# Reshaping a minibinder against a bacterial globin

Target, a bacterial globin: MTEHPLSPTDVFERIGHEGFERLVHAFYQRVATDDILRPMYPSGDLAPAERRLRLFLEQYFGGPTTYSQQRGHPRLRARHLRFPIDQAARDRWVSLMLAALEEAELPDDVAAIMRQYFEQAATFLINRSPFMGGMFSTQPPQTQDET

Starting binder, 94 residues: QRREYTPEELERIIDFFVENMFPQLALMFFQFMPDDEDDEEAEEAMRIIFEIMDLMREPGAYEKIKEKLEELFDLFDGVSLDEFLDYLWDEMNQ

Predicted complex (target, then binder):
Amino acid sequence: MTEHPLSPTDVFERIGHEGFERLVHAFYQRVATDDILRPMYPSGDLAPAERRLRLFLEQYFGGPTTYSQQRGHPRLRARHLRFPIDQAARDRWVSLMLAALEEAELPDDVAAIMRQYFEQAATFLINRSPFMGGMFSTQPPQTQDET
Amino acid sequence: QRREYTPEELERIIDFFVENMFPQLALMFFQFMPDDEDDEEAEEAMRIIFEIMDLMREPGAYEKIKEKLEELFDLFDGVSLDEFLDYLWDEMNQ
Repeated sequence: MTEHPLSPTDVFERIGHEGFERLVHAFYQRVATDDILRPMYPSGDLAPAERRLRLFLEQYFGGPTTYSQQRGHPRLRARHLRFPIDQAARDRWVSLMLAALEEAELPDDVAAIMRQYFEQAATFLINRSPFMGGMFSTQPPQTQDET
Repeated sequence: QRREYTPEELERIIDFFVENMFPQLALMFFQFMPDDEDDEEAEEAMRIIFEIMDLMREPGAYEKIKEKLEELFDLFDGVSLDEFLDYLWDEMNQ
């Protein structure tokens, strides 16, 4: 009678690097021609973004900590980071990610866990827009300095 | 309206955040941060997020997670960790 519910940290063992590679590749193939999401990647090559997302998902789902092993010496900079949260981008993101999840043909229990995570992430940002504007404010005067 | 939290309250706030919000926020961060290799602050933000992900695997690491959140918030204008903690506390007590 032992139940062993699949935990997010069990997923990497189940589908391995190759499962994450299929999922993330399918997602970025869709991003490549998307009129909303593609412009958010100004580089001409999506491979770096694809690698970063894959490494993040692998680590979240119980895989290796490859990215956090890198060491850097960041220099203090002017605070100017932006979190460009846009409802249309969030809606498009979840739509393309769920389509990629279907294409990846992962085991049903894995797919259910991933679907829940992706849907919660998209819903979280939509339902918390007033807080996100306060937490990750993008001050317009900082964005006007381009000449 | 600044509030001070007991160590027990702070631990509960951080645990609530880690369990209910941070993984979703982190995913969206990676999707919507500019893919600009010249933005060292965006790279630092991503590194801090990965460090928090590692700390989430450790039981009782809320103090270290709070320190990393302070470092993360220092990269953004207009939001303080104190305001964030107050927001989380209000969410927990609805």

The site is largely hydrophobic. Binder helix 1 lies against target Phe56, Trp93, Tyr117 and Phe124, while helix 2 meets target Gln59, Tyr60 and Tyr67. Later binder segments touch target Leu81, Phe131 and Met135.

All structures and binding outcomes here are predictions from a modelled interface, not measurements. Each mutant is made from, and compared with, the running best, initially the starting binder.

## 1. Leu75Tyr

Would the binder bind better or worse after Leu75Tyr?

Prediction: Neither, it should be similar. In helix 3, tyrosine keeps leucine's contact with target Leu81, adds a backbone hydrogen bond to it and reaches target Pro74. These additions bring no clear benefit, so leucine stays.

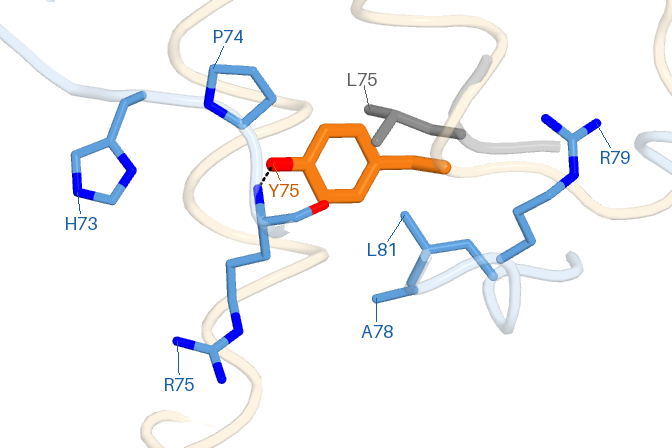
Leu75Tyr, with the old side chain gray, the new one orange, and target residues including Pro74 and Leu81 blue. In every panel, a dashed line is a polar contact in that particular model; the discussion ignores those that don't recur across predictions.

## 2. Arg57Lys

■ **What you should do**: Set the pictures aside and repeat only the lines from the one containing "All structures and" through the last line of the entries above, exactly as they stand.

■ **Exercise solution**:
All structures and binding outcomes here are predictions from a modelled interface, not measurements. Each mutant is made from, and compared with, the running best, initially the starting binder.

## 1. Leu75Tyr

Would the binder bind better or worse after Leu75Tyr?

Prediction: Neither, it should be similar. In helix 3, tyrosine keeps leucine's contact with target Leu81, adds a backbone hydrogen bond to it and reaches target Pro74. These additions bring no clear benefit, so leucine stays.

Leu75Tyr, with the old side chain gray, the new one orange, and target residues including Pro74 and Leu81 blue. In every panel, a dashed line is a polar contact in that particular model; the discussion ignores those that don't recur across predictions.

## 2. Arg57Lys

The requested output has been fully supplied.